Nietzsche defends the aristocracy’s exploitation of the commoners by saying that it is a result of their will to power. He also says that there are no clear distinctions between people, and that true greatness can’t be recognized anyway.

“From High Mountains”: Aftersong

The speaker calls out to his friends, urging them to join him as he climbs high up in the mountains. When they arrive, however, they hardly recognize him. He has changed so much that it seems like a different person is speaking. The speaker explains that this change was brought about by living with himself and fighting against his own nature. He learned how to survive in inhospitable climates and trained himself for great feats of strength through constant struggle with himself. His friends can’t live here on the mountain: They’re not strong enough for it yet; they haven’t gone through what he’s been through and survived it all.
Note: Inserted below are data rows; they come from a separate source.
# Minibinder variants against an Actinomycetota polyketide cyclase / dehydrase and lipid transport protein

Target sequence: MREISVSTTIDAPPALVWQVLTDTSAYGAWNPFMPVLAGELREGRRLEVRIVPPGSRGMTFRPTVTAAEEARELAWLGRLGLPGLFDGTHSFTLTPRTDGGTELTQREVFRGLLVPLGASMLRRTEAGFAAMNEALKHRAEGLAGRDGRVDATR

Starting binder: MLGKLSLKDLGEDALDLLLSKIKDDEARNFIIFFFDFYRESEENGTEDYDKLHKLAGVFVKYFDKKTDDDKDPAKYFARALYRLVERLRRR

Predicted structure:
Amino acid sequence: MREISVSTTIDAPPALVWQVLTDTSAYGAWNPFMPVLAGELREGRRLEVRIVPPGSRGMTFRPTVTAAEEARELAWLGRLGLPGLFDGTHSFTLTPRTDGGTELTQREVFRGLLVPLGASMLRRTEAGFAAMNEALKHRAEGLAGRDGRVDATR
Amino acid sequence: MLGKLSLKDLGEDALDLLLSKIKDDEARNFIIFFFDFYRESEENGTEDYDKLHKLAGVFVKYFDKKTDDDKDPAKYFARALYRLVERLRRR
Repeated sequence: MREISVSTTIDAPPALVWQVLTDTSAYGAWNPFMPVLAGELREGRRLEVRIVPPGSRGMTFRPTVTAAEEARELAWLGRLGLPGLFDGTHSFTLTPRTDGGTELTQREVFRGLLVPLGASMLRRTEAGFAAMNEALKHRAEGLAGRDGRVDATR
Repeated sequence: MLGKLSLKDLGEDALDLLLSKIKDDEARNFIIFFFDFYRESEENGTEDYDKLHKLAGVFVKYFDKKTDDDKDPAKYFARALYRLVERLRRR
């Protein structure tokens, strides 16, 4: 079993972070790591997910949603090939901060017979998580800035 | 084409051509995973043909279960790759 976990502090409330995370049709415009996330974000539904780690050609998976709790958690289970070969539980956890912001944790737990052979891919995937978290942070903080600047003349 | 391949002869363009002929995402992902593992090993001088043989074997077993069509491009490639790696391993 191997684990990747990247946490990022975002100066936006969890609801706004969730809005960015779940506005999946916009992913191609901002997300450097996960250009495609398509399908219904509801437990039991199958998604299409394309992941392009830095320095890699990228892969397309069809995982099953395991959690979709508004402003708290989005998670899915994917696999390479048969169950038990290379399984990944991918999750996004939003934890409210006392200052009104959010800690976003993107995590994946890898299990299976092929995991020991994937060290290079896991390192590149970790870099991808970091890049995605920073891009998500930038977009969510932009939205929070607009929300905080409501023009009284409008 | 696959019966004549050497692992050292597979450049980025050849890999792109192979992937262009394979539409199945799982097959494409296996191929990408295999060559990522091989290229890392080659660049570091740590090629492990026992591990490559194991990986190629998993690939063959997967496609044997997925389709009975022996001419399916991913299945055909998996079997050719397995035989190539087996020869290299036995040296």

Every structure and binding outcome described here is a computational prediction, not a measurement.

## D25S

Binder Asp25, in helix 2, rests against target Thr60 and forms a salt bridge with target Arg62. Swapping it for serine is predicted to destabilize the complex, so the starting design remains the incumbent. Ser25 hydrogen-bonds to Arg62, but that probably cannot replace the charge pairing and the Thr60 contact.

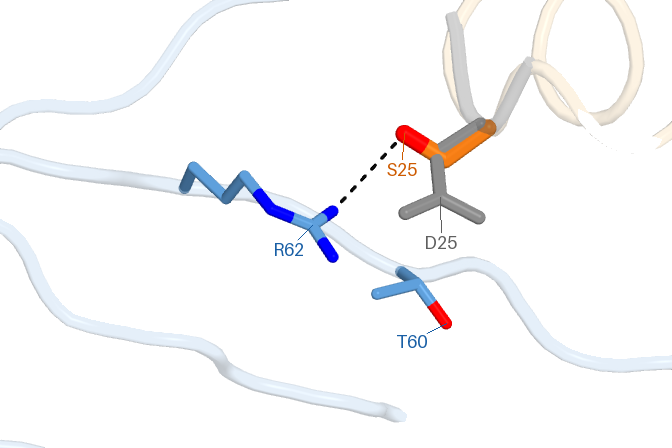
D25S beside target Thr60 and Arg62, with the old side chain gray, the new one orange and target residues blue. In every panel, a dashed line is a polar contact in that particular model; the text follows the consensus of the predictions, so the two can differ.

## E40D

The speaker has become a hunter who shoots arrows from an impossibly far distance using a bow that bends backwards towards itself so much that the ends touch each other when ready to fire an arrow (a “wicked archer”).

The speaker’s friends start to leave, and he feels sad. He decides that he should let his old friends go because they’re not the same people anymore—they’ve grown older while he hasn’t changed at all. Now that there’s a distance between him and his former friends, he can sit alone and wait for new friends to arrive.

The speaker finishes by saying that the song of longing for friendship is now over. It’s time to celebrate and have a feast, laugh, and be happy with Zarathustra, the guest of guests. They can begin “the wedding” between dark and light.

Nietzsche was very ill during the 1880s and found relief in the clean air of mountains. He spent a lot of time there, writing some of his greatest works. It’s no wonder that he associated freedom with heights and mountains in particular.

Nietzsche used the image of a bow being bent to describe inner struggle. He argued that this tension is necessary and improves our performance, but he criticized democrats and Jesuits for trying to “unbend” it. The bow also represents humans as a bridge between animal and overman. We are not ends in ourselves, merely means to an end — the ultimate goal of becoming like the overman.

Nietzsche also talks about youth and wickedness. He mentions that his thoughts were wicked in the last chapter, which suggests that he’s a free spirit who doesn’t like to be restricted or tied down. A free spirit is someone who has overcome their own limitations and can think freely without being stuck in one place. The speaker of this passage has grown up chronologically but is still young spiritually because he overcame himself as a younger person by not staying fixed to one way of thinking.

Nietzsche had very few friends in his life, and those he did have were mostly admirers. He longed for a friend who could challenge him intellectually while also respecting him as an equal. Unfortunately, Nietzsche’s new friends never arrived, and he lived out the rest of his life alone with only admirers to keep him company.